The loop over digits 9 through 2 is constant size, only eight iterations. The dominant cost comes from repeated division. Since num shrinks multiplicatively after every successful division, the total number of operations is logarithmic in num.

The auxiliary space comes from storing extracted factors.

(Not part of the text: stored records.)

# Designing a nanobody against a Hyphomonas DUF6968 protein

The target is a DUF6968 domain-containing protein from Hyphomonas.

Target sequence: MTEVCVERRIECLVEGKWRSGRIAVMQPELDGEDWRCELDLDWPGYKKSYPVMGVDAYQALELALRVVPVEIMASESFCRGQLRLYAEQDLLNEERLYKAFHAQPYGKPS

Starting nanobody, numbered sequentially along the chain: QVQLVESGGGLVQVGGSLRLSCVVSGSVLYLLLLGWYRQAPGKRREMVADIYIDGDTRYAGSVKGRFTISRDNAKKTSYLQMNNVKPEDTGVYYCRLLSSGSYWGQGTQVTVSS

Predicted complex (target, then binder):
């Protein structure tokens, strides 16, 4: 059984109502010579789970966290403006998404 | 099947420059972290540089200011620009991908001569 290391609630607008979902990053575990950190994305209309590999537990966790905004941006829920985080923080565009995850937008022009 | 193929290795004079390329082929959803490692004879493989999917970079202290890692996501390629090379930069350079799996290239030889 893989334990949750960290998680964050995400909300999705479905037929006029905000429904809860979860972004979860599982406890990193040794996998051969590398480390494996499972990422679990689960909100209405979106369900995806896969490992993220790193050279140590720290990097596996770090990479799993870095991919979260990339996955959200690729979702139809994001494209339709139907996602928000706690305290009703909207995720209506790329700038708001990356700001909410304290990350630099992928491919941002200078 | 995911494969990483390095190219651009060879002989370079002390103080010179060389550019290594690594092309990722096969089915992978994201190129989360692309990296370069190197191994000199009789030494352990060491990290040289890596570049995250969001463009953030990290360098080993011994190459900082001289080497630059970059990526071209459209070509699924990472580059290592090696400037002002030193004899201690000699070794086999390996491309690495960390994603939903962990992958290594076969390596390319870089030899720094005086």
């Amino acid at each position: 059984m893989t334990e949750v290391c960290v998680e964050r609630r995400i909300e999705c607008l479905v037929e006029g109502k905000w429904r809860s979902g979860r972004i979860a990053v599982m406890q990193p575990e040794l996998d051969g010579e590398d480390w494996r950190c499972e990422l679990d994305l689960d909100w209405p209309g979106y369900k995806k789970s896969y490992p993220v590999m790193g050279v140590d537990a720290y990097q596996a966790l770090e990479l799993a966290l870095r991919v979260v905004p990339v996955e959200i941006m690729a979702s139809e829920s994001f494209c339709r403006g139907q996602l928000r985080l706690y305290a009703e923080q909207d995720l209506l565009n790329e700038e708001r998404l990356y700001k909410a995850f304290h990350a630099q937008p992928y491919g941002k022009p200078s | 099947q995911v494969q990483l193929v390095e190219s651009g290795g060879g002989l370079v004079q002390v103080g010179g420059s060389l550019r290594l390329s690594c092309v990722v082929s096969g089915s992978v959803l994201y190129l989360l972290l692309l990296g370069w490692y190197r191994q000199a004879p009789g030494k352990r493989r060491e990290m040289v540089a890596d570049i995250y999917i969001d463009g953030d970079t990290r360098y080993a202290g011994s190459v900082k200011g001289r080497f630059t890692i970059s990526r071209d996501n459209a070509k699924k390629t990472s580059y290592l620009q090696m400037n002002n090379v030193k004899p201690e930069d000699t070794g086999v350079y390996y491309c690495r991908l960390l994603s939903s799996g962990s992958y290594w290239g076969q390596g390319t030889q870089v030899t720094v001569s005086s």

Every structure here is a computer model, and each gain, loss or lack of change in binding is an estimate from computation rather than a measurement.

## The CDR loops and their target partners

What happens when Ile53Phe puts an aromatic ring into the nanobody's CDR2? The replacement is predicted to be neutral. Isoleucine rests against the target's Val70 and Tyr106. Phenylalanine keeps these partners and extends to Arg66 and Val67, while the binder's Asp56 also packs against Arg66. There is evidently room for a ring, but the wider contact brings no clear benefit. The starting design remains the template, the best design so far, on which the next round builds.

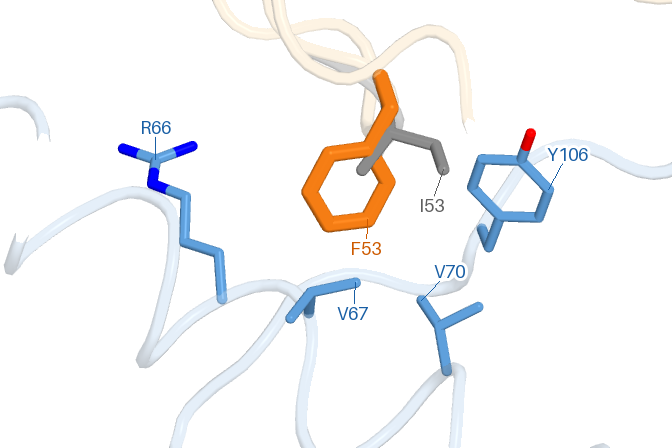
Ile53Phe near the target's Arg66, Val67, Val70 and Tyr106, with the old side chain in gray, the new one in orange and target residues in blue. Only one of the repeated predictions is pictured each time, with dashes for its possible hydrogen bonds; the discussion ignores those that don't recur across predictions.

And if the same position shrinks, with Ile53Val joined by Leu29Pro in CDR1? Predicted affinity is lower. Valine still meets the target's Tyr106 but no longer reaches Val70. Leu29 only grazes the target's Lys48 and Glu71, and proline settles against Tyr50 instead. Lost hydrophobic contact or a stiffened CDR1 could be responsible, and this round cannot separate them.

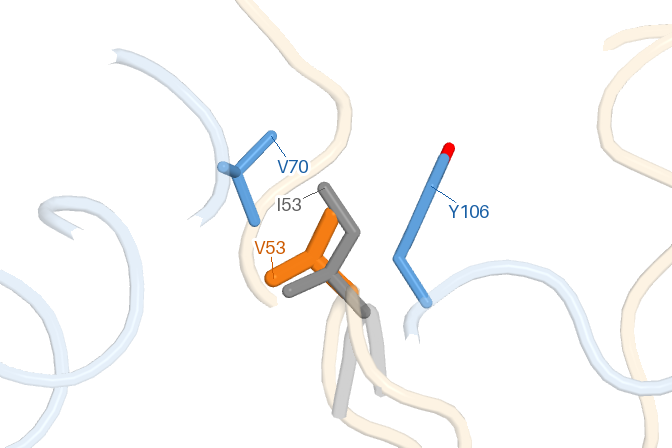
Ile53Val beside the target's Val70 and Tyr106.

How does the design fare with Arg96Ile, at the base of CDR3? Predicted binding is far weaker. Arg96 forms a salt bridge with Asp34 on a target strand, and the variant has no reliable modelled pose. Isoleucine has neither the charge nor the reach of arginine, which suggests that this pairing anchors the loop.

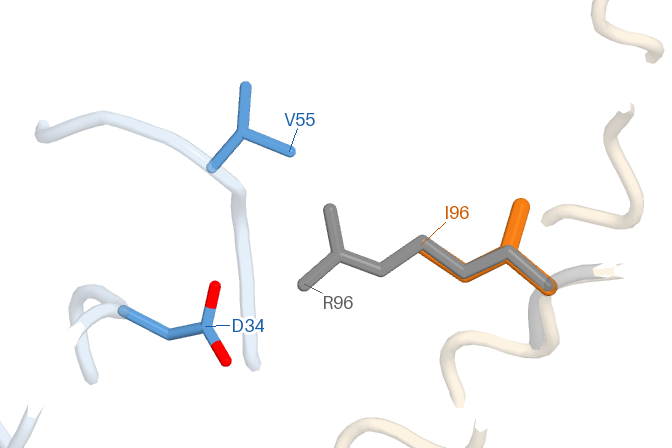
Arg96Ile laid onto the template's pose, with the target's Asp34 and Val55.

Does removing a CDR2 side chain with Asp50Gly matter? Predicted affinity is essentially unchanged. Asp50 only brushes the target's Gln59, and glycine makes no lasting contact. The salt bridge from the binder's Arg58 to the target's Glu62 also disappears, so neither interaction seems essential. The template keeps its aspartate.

In the worst case, num repeatedly divides by 2, producing logarithmically many digits.

Test Cases

solution = Solution()

assert solution.smallestFactorization(48) == 68  # Provided example
assert solution.smallestFactorization(15) == 35  # Provided example

assert solution.smallestFactorization(1) == 1  # Minimum input
assert solution.smallestFactorization(9) == 9  # Single digit input
assert solution.smallestFactorization(10) == 25  # 2 * 5 = 10
assert solution.smallestFactorization(12) == 26  # 2 * 6 = 12

assert solution.smallestFactorization(11) == 0  # Prime > 9, impossible
assert solution.smallestFactorization(13) == 0  # Another impossible case

assert solution.smallestFactorization(36) == 49  # Greedy optimization
assert solution.smallestFactorization(72) == 89  # 8 * 9 = 72

assert solution.smallestFactorization(100) == 455  # 4 * 5 * 5 = 100
assert solution.smallestFactorization(180) == 459  # 4 * 5 * 9 = 180

assert solution.smallestFactorization(2147483647) == 0  # Large prime-like case

Test Summary

Test Why
48 → 68 Validates provided example
15 → 35 Validates provided example
1 → 1 Minimum boundary value
9 → 9 Single digit case
10 → 25 Basic composite factorization
12 → 26 Multiple valid decompositions
11 → 0 Impossible prime factor
13 → 0 Another impossible case
36 → 49 Ensures greedy minimization
72 → 89 Larger factor preference
100 → 455 Multiple repeated factors
180 → 459 Composite with several digits
2147483647 → 0 Large edge case

Edge Cases

Single Digit Inputs

When num is between 1 and 9, the answer should simply be num. A buggy implementation might unnecessarily factorize these values and accidentally return a different number. The implementation avoids this by immediately returning num when num < 10.

Impossible Factorizations

Numbers like 11 or 13 contain prime factors larger than 9. Since digits are restricted to decimal digits, these cannot be represented as products of digits. After greedy division, the implementation checks whether num == 1. If not, it correctly returns 0.

32-bit Integer Overflow

Even when a valid digit factorization exists, the resulting integer might exceed the signed 32-bit range. Returning such a value would violate the problem specification. The implementation explicitly verifies that the constructed number does not exceed 2,147,483,647 and returns 0 if overflow occurs.